По Садовому кольцу шли уже тысячи и тысячи. Флаги над людьми. Портреты, портреты. Три молодых лица. Строгое мужское — Усова. В шапке волос, широкоскулый, веселый, только-только отслуживший в армии — Комарь. И отрешенно смотрит с портрета Кричевский, белый отложной воротничок, открытая шея с чуть наметившимся кадыком, как у Юры на той, последней его, предвоенной фотографии.
«Тула скорбит по погибшим», попался на глаза транспарант. Не одни москвичи провожают их сегодня в последний путь, из разных городов съехались люди.
По рядам сновали молодые, симпатичные ребята с урнами в руках: собирали на памятник погибшим.
— Александр Андреевич! — услышал Лесов. — Саша!

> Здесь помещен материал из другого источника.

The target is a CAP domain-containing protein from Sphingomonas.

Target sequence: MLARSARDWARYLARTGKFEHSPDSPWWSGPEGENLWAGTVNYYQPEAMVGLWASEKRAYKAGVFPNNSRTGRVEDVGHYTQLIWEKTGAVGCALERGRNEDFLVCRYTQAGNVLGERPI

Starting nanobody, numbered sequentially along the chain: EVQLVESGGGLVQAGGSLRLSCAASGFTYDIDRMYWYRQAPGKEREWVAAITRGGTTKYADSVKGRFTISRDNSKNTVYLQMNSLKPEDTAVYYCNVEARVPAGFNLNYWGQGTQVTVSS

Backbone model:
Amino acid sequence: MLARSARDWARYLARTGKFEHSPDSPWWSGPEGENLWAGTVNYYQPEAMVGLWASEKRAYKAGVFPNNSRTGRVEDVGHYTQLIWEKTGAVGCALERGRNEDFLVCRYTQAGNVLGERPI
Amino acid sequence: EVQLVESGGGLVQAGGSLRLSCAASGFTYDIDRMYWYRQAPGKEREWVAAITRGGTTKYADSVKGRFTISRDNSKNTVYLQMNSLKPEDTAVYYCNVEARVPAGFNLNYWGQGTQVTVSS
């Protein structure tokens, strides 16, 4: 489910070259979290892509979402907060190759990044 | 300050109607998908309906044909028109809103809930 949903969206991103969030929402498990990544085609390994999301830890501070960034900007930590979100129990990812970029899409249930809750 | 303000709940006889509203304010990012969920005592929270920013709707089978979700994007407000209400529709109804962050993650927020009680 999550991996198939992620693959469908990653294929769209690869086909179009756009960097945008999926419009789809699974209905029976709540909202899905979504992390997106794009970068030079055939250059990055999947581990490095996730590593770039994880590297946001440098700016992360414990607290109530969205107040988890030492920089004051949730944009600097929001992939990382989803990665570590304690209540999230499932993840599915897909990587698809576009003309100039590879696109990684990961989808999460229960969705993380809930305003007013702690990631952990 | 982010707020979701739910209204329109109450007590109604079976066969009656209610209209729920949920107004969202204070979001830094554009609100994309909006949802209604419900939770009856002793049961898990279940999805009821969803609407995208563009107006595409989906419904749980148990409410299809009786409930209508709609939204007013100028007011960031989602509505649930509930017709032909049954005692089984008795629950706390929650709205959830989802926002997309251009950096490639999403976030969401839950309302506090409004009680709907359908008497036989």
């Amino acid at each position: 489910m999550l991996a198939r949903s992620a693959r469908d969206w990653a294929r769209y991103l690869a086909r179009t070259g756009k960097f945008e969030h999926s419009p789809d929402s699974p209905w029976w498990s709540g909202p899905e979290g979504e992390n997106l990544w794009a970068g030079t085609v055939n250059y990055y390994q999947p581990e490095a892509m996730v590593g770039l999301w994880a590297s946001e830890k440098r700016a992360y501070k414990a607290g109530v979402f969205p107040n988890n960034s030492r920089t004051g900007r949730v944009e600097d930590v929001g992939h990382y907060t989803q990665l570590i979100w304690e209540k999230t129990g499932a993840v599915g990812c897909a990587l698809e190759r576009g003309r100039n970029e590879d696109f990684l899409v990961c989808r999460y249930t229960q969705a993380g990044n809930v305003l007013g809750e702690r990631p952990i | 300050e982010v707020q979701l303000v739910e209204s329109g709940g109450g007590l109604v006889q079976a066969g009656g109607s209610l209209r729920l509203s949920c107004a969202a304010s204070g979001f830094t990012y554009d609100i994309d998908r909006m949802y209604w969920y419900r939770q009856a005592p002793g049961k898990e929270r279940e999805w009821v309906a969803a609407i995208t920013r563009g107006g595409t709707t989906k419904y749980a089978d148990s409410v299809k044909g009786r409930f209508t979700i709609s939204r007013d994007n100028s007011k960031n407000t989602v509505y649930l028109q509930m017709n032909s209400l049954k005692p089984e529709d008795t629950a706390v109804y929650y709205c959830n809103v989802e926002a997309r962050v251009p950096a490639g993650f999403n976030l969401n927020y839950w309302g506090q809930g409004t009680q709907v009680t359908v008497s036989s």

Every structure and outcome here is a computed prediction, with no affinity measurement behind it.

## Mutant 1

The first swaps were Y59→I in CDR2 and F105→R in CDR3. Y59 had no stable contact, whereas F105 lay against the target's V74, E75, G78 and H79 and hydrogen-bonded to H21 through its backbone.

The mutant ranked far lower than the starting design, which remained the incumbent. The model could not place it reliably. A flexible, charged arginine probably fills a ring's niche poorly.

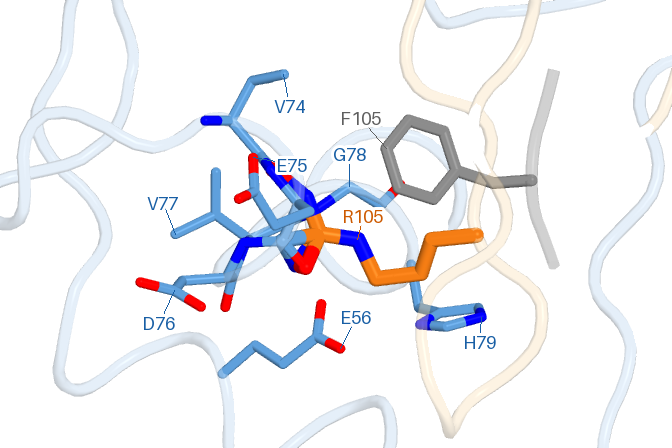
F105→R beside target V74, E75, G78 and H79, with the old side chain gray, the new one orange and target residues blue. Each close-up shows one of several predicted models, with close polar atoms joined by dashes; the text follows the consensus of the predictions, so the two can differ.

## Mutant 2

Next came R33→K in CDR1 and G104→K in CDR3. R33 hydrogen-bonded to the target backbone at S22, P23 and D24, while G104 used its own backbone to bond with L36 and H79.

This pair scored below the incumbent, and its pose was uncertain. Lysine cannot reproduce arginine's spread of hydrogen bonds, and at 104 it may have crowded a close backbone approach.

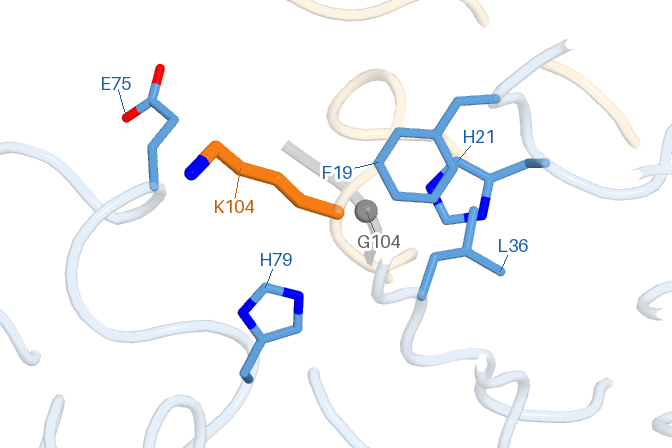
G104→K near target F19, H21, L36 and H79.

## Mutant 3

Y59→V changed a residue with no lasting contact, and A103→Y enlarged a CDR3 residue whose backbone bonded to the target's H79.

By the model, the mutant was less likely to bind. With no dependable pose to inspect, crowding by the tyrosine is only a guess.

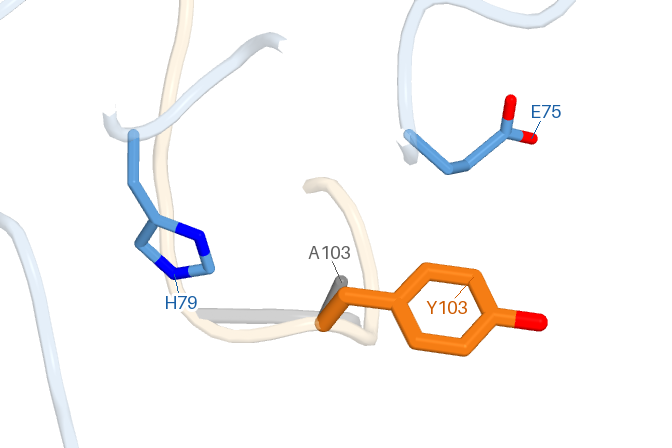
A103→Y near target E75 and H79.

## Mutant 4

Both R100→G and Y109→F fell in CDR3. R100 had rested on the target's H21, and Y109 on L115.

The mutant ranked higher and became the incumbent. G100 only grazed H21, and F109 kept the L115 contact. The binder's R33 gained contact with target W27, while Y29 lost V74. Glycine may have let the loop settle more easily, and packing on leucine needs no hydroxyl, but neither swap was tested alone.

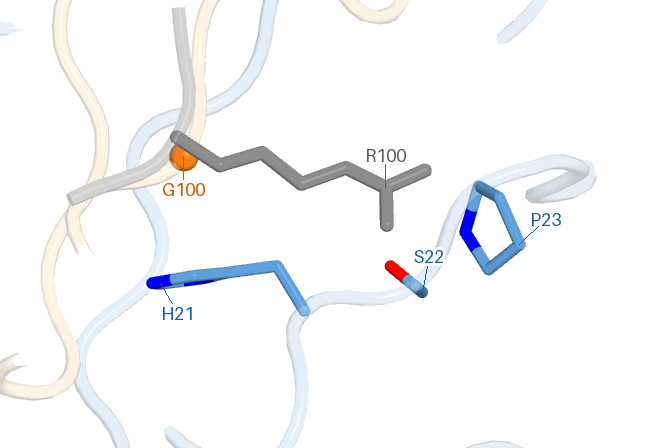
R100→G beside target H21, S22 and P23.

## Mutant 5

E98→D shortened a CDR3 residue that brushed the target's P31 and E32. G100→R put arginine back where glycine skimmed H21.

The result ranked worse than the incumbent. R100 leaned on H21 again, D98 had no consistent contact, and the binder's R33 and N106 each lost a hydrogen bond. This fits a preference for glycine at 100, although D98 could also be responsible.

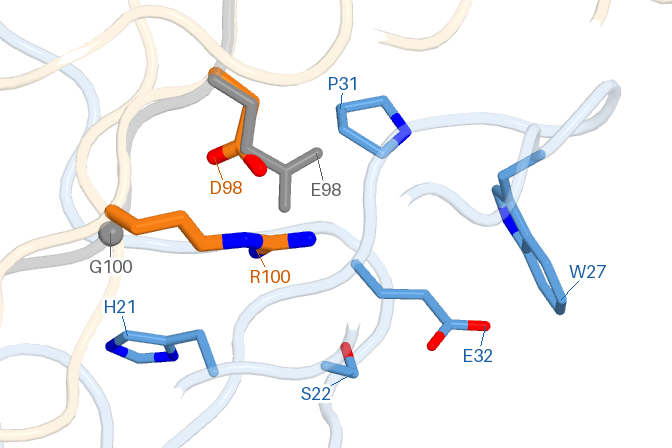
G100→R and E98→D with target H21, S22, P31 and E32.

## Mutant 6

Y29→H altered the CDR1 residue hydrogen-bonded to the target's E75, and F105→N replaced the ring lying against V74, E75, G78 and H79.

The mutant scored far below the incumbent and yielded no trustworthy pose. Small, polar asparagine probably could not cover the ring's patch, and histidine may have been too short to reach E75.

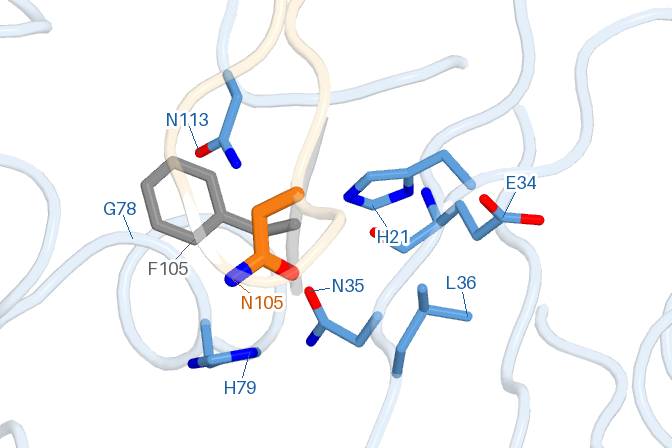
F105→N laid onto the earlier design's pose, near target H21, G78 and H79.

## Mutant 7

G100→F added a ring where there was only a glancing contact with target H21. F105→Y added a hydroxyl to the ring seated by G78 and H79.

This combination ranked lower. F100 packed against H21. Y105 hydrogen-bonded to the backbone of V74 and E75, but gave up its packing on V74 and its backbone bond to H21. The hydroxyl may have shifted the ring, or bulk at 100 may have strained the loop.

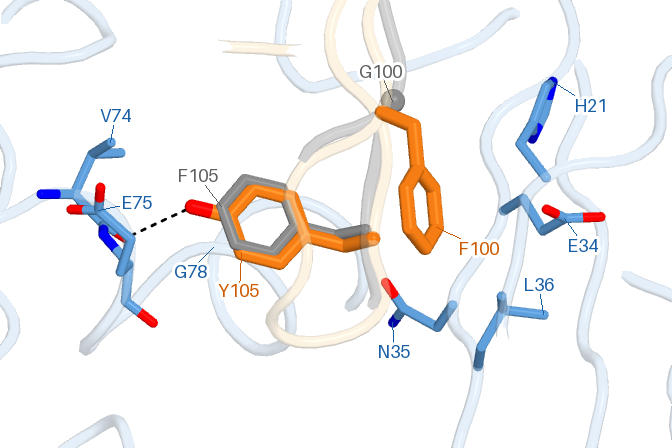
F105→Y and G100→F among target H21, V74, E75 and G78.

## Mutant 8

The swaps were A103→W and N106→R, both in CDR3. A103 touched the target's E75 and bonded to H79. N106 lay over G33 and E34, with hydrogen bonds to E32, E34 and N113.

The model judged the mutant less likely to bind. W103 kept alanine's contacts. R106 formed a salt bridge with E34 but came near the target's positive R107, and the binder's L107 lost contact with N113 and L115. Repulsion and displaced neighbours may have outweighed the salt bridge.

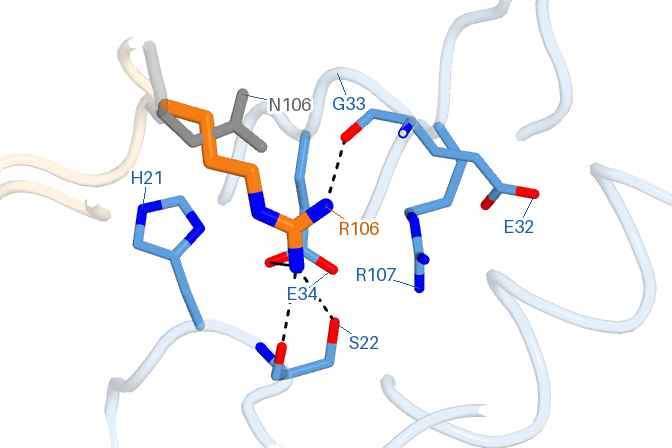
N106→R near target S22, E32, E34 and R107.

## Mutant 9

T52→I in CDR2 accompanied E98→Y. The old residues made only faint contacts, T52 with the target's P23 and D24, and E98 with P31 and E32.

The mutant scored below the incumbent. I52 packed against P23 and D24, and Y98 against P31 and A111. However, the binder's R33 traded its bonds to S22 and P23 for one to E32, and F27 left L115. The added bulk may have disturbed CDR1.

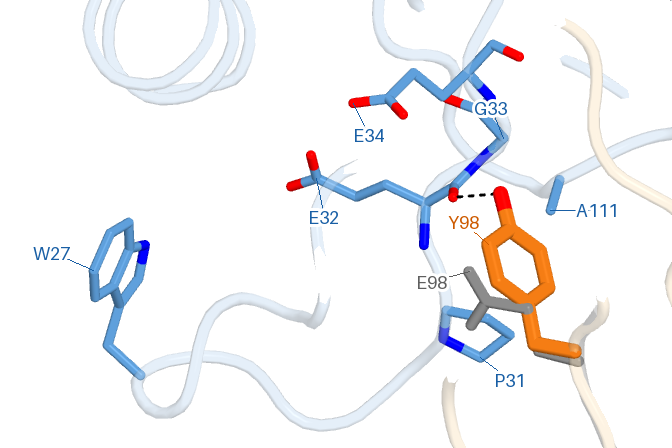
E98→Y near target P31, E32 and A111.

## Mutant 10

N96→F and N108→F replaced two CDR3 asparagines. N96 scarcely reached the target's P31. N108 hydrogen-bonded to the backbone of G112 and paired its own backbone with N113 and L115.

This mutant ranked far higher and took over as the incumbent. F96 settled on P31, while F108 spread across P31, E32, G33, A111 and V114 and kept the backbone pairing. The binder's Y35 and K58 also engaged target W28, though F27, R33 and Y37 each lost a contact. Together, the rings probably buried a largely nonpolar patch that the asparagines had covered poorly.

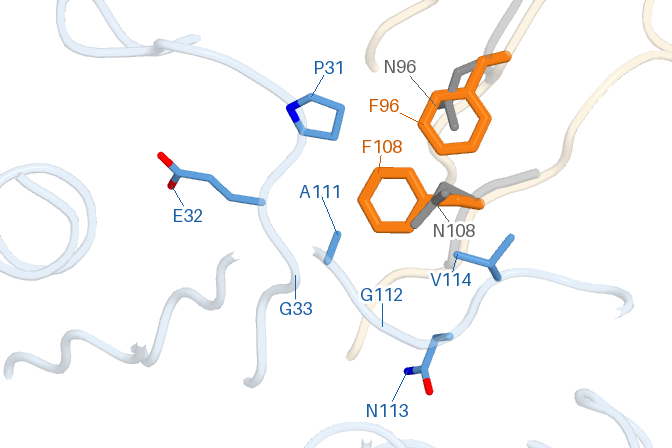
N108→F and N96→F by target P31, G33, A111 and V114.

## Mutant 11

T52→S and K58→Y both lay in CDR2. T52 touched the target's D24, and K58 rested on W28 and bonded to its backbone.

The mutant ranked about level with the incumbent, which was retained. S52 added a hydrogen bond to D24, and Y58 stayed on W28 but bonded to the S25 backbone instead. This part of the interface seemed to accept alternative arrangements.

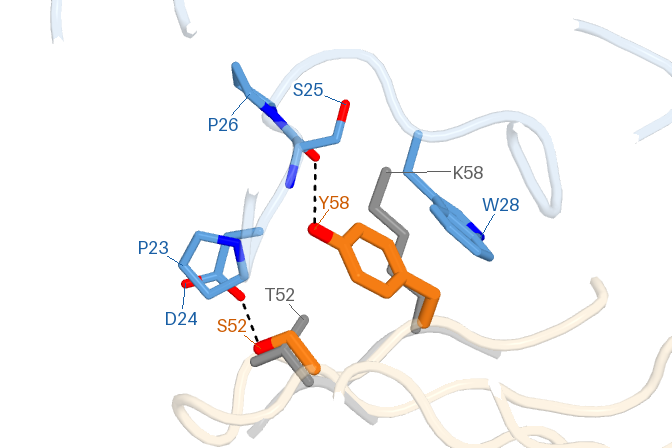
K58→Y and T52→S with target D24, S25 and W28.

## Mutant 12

И дрогнуло в душе, он узнал голос.
Она махала ему маленьким букетиком цветов, радостно оборачивалась. И уже перебегала к нему, чуть задохнувшаяся, пошла рядом.
— Я у подруги остановилась, — она не могла отдышаться. — И попала во все это. Ты… Вы… — рассмеялась… — Ты, конечно, был там?
Одним взглядом он охватил ее всю, золотистую от загара, яркую. Показалось, такой красивой он еще никогда ее не видел. А Машина рука робко искала его руку.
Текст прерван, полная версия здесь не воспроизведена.